When Johnny and Adam reach high school, their differences about the morality of homosexuality or the role of the religious right could be fodder for some cerebral and maybe even civil conversations, and not just in civics class. That doesn't mean that their words to one another won't wound. As Henry Louis Gates Jr. pointed out in an influential 1993 essay on "hate speech," a black college student who's struggling in his studies is likely to be less traumatized by a crude racial epithet than he is by this well-meaning assurance: "It isn't your fault. It's simply that you're the beneficiary of a disruptive policy of affirmative action that places underqualified, underprepared and often undertalented black students in demanding educational environments like this one."
Still, common-sense psychology suggests that the sensitivities of young children should be treated more tenderly than those of adolescents.

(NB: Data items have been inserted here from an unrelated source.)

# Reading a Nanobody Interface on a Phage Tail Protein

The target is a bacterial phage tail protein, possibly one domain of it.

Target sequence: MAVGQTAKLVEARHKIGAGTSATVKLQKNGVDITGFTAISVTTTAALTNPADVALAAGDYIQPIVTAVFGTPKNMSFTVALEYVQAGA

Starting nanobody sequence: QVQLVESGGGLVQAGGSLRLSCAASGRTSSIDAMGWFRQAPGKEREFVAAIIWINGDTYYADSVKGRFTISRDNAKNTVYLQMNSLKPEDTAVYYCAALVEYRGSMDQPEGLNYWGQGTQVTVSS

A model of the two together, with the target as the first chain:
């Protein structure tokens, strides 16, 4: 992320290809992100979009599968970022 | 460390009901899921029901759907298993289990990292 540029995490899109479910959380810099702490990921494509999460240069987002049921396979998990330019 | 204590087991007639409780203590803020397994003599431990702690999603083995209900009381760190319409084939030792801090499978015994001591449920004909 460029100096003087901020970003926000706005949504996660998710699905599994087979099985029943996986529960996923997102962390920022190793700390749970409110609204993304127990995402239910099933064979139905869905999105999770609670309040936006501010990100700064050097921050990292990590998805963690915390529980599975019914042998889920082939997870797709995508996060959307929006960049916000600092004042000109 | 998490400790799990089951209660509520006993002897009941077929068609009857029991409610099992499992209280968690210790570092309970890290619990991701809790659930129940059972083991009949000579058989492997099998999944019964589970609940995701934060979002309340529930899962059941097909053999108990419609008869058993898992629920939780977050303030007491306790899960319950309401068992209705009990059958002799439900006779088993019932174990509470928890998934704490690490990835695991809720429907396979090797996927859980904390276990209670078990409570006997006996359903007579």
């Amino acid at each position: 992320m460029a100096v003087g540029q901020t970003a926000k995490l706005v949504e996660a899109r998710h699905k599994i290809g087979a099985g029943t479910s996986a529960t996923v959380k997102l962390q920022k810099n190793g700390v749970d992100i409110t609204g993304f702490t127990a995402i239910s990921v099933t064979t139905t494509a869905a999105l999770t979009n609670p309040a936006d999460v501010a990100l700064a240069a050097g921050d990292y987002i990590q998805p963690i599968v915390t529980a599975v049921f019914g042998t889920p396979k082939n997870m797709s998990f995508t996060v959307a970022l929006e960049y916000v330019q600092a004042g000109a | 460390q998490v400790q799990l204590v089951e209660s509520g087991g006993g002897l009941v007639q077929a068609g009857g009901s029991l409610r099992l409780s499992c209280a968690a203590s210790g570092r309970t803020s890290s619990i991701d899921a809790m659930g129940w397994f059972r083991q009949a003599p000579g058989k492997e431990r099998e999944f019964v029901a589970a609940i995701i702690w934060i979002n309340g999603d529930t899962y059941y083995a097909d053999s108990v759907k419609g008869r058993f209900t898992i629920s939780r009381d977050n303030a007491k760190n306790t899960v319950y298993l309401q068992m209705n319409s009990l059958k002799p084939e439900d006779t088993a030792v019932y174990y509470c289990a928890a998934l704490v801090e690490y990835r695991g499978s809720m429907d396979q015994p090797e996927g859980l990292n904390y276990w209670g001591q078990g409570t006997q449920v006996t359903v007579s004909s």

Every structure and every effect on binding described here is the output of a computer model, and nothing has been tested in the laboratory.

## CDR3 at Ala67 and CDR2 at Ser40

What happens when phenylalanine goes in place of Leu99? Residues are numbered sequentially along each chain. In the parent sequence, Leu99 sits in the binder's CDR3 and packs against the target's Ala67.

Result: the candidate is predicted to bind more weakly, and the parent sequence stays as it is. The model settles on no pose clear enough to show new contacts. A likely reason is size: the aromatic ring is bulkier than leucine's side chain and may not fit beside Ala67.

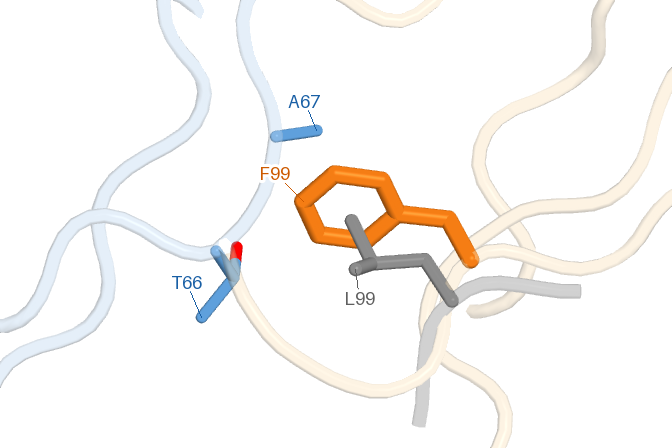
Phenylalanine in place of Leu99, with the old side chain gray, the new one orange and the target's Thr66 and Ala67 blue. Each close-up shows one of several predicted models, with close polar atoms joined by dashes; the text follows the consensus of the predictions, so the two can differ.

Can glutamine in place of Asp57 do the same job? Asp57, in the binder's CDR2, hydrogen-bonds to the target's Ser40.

Which brings us back to the fourth-grade lunch line. Even if the Supreme Court were to endorse Judge Alito's reasoning in the State College case, a lot of teachers would tell both Johnny and Adam to remove their buttons - or themselves - before philosophical push came to physical shove. And, if pressed later by lawyers, they would invent a fear of "substantial disorder."
Supreme Court Justice Oliver Wendell Holmes, who is revered by First Amendment enthusiasts for his pro-free speech views (he once wrote that "every idea is an incitement"), said that "the life of the law has not been logic; it has been experience."
In the experience of most of us, the majority of children are more like Dennis the Menace than Doogie Howser (or Jerry Falwell). And those children will always shed at least a few layers of "rights" at the schoolhouse gate.